Eis a interessante forma de pensar dos verborrágicos defensores da mitigação de pena a mulas e aviõezinhos.
Querem pegar o ‘bandidão’...mas só o ‘barão’...o ‘empresário do tráfico’...que além de estar encastelado e muitas vezes enfronhado nos meandros do poder (até o mais poliana dos seres sabe disso); entretanto, até que isso aconteça, permite-se que a ‘empresa criminosa’ continue seus negócios.
Volta-se a destacar - para manter ventilada a mente do crítico voraz - que não se olvida em momento algum a necessidade de sempre se trilhar a implantação de políticas sociais eficazes; entretanto, não há como se afastar totalmente medidas mais drásticas em variados casos, como o apresentado acima.

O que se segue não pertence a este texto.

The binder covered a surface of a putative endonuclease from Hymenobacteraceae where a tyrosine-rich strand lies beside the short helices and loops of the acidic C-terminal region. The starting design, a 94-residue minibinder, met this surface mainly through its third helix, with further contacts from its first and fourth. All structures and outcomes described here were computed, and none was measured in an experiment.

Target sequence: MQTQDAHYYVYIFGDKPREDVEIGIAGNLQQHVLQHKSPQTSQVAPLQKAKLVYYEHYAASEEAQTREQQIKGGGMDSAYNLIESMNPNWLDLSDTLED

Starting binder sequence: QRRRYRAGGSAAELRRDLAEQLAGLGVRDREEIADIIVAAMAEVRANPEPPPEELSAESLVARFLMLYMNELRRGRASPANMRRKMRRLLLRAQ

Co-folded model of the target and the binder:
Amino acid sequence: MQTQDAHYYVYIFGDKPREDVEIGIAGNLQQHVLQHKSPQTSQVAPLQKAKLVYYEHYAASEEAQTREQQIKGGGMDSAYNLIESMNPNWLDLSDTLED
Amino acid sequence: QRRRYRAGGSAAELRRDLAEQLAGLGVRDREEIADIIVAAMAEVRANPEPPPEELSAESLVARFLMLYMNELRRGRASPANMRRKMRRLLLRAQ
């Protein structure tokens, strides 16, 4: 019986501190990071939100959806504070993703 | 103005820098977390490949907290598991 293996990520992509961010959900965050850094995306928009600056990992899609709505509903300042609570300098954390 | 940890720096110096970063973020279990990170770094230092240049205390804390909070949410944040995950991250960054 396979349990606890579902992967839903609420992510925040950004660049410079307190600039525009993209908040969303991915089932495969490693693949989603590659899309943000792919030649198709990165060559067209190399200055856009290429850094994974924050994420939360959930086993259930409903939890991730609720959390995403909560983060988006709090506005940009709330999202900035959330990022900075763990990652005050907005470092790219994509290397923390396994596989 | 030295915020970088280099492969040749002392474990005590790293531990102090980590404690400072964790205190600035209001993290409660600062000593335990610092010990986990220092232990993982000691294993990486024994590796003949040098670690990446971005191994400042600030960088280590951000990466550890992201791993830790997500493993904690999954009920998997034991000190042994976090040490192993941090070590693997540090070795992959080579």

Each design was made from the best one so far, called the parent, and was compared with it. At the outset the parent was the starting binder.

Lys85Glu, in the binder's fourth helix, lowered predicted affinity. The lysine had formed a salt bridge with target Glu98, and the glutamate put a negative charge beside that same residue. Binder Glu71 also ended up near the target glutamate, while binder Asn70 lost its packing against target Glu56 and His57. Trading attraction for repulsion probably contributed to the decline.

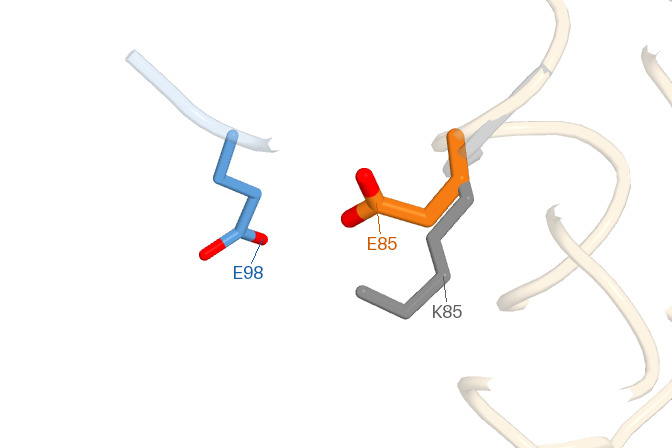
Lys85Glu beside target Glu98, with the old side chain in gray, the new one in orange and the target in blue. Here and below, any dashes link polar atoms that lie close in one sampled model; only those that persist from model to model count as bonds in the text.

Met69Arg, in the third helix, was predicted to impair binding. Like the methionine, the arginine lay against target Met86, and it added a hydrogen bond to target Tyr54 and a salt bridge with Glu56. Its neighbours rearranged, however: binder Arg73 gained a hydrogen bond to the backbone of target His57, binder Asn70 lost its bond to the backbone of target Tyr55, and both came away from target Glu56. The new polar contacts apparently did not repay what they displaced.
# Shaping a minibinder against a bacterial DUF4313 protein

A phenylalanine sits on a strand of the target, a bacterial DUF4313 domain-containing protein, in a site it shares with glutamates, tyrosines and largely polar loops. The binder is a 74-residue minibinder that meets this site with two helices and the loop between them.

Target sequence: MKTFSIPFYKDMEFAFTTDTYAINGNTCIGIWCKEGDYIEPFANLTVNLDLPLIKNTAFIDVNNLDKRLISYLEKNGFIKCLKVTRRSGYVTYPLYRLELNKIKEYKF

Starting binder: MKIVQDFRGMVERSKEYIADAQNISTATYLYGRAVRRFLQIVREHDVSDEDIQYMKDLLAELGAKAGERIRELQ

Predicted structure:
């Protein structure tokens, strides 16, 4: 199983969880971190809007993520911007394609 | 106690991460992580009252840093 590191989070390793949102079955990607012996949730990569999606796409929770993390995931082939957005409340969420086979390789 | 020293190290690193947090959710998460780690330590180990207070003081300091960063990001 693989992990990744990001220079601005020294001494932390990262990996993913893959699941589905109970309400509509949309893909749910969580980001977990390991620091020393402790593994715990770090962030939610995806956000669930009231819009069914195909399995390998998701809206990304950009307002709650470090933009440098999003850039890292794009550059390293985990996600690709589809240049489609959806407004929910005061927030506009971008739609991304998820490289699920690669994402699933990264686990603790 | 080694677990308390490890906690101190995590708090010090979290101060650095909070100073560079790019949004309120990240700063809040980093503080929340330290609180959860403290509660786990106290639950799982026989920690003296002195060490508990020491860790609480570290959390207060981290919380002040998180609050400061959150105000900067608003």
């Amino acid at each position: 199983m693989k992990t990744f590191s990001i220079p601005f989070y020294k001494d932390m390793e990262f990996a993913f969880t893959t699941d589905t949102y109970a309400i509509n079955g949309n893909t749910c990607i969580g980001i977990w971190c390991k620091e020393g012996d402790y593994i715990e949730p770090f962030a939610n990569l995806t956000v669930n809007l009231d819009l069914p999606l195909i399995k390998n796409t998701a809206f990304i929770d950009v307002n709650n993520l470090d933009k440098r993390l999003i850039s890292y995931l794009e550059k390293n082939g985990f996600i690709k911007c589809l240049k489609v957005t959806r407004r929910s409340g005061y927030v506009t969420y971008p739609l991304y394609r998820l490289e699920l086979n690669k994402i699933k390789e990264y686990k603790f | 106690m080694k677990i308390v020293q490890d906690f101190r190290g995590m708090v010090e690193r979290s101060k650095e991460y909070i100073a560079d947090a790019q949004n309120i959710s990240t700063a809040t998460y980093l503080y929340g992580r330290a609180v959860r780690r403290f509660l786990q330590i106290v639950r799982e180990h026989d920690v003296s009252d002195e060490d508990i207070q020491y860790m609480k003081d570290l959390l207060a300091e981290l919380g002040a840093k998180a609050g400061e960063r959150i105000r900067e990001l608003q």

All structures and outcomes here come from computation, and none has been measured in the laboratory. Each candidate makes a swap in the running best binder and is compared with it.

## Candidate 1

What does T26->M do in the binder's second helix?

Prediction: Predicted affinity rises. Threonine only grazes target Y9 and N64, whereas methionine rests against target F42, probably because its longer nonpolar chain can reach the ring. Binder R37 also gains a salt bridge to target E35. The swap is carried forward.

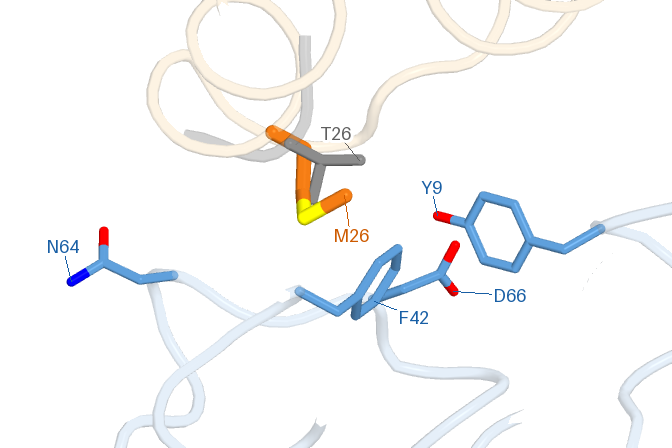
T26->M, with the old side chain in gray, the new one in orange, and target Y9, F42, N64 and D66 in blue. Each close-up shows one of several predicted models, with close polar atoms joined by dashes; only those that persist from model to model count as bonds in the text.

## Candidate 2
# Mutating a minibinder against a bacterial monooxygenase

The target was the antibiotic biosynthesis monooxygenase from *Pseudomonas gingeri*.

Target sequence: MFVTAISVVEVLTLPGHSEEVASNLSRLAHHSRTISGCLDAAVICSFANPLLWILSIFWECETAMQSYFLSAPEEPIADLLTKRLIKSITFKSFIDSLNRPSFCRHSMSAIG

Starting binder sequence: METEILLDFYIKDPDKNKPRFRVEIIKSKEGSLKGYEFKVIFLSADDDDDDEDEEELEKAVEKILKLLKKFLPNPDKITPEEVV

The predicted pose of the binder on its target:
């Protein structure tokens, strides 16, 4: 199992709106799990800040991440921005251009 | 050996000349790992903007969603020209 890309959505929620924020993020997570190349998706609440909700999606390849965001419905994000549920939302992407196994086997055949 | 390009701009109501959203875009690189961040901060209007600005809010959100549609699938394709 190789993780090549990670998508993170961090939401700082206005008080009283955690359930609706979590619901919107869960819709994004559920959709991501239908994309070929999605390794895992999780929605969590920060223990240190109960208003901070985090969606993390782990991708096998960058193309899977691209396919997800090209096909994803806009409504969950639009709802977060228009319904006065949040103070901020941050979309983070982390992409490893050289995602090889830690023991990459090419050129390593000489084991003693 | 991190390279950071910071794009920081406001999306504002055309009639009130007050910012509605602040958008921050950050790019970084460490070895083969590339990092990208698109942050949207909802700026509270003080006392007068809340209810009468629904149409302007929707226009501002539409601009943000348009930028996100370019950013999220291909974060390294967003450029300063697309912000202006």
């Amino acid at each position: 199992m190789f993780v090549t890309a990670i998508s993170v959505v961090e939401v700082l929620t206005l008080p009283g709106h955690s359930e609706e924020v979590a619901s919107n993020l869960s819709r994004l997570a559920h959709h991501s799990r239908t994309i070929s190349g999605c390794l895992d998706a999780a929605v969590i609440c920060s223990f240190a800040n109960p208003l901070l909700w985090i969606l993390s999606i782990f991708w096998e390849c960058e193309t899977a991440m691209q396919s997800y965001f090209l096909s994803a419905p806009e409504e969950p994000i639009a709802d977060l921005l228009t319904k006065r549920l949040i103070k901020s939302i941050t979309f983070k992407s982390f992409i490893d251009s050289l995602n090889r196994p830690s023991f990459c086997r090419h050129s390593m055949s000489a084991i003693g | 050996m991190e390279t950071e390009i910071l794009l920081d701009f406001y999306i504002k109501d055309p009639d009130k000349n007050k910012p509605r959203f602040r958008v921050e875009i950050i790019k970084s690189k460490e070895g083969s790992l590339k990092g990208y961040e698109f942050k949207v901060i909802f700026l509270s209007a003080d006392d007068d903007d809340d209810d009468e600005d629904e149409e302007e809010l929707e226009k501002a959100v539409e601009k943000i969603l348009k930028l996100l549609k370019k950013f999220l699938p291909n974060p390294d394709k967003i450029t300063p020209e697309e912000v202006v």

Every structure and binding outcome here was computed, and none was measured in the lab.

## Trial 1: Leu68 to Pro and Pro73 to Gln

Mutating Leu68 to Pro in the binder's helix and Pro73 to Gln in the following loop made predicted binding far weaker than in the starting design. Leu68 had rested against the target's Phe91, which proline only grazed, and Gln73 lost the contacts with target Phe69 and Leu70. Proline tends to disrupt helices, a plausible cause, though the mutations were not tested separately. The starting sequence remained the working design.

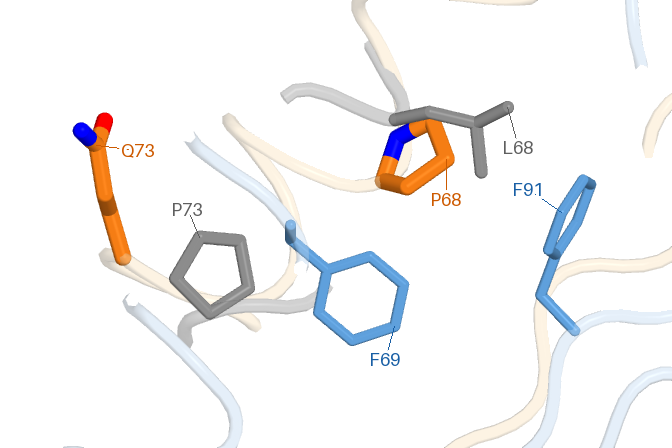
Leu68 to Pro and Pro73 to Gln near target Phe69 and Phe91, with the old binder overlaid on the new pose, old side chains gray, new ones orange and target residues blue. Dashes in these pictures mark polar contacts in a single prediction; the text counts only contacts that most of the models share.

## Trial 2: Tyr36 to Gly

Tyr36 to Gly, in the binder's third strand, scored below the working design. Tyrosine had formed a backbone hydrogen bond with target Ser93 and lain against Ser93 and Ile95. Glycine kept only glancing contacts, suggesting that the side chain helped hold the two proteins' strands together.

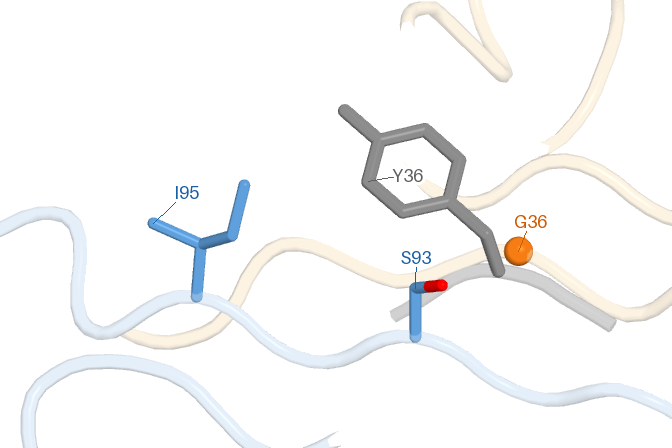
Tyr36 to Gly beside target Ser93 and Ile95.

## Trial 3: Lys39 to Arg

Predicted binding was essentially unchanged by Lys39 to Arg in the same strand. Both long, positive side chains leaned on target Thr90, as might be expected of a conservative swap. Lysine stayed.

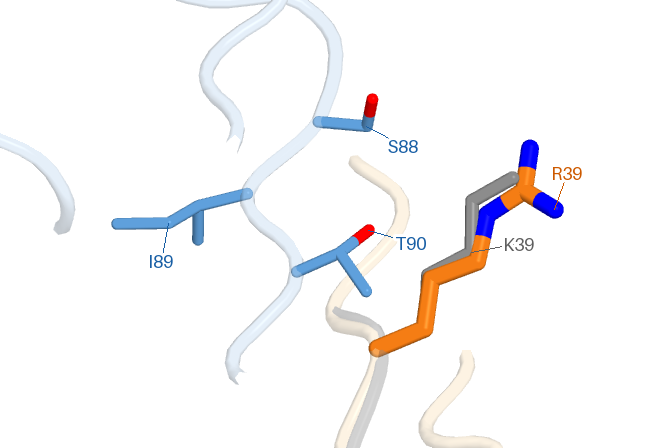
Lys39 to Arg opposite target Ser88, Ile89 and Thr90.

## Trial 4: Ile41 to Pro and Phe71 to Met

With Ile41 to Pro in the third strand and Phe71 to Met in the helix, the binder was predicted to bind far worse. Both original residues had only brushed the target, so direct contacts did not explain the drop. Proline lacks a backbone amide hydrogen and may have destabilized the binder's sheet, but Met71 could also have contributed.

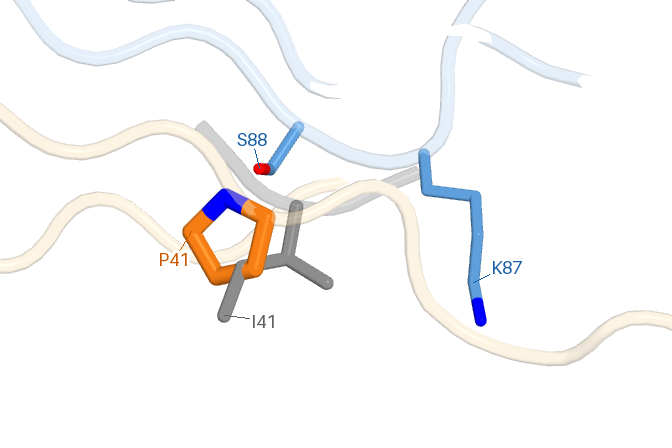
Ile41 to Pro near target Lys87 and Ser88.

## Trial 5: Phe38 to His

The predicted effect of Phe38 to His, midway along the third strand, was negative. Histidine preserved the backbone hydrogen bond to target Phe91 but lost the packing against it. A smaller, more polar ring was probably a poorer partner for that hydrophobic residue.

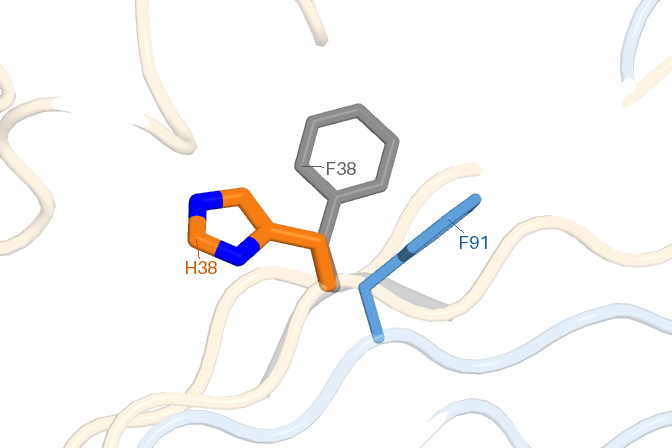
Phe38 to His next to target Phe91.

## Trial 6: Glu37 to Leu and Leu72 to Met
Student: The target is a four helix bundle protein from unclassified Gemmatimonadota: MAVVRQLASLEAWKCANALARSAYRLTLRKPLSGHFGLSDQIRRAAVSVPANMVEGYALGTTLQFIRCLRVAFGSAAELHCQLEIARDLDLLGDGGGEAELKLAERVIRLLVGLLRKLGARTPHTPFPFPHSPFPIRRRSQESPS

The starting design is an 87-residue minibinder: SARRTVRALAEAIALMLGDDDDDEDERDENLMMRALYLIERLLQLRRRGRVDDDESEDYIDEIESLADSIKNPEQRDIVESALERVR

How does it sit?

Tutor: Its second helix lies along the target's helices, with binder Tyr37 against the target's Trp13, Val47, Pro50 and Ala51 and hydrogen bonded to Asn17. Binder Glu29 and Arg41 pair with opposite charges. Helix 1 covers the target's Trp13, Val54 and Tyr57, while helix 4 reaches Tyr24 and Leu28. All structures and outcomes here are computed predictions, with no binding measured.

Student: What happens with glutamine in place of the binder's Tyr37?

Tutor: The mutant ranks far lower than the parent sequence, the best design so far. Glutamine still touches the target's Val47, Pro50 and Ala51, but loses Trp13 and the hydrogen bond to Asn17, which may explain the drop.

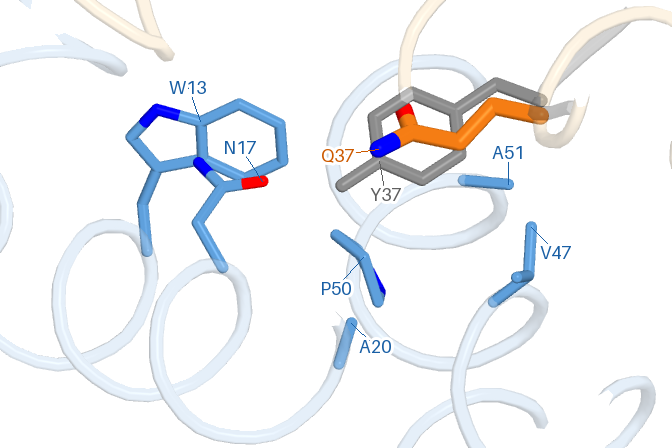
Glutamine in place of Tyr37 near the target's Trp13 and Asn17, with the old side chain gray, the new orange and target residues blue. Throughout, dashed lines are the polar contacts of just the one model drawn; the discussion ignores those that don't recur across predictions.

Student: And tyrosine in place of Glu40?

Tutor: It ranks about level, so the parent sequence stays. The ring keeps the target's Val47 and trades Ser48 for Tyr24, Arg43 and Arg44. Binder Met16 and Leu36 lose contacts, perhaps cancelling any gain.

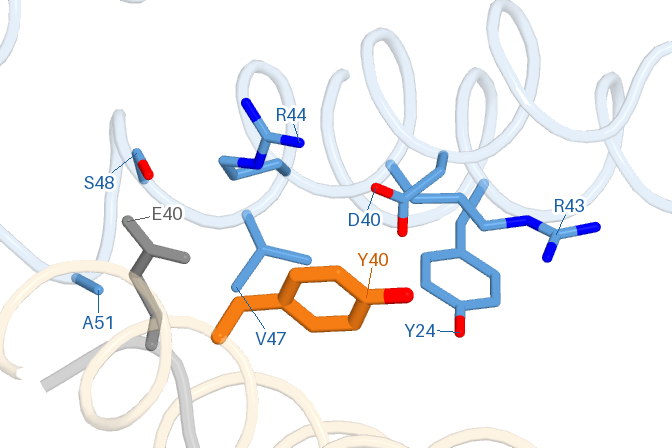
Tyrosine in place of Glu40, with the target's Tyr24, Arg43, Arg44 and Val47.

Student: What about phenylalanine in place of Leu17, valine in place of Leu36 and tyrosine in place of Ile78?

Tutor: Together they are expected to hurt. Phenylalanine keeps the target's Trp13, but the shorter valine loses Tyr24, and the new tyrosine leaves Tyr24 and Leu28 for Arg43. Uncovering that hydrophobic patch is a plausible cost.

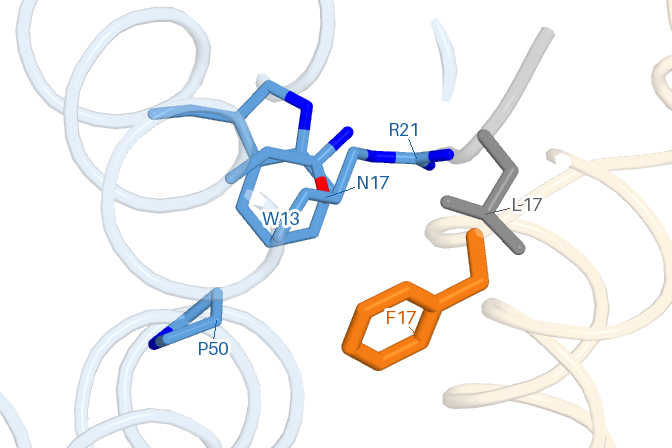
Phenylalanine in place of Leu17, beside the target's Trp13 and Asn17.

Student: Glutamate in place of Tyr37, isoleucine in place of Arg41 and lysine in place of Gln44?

Ademais, se é certo que houve avanços com a mitigação da penalização com o advento dos chamados Juizados Especiais Criminais, também é certo que se perquirir uma tratativa amena com base na pena dos delitos postou os diversos bens jurídicos tutelados ‘num único balaio’, gerando enormes descontentamentos, principalmente perante a base mais desfavorecida da população.
Comumente se diz que o direito penal visa ao pobre, já que somente a ele é que incide seus tentáculos e sanha repressiva. Ocorre que a maior parte dos delitos hoje abrangidos pela Lei 9.099/95 (Lei dos Juizados Especiais Criminais), os chamados ‘delitos de menor potencial ofensivo’, são justamente os que mais importunam, afetam e cotidianamente estão presentes frente à maior parcela da população.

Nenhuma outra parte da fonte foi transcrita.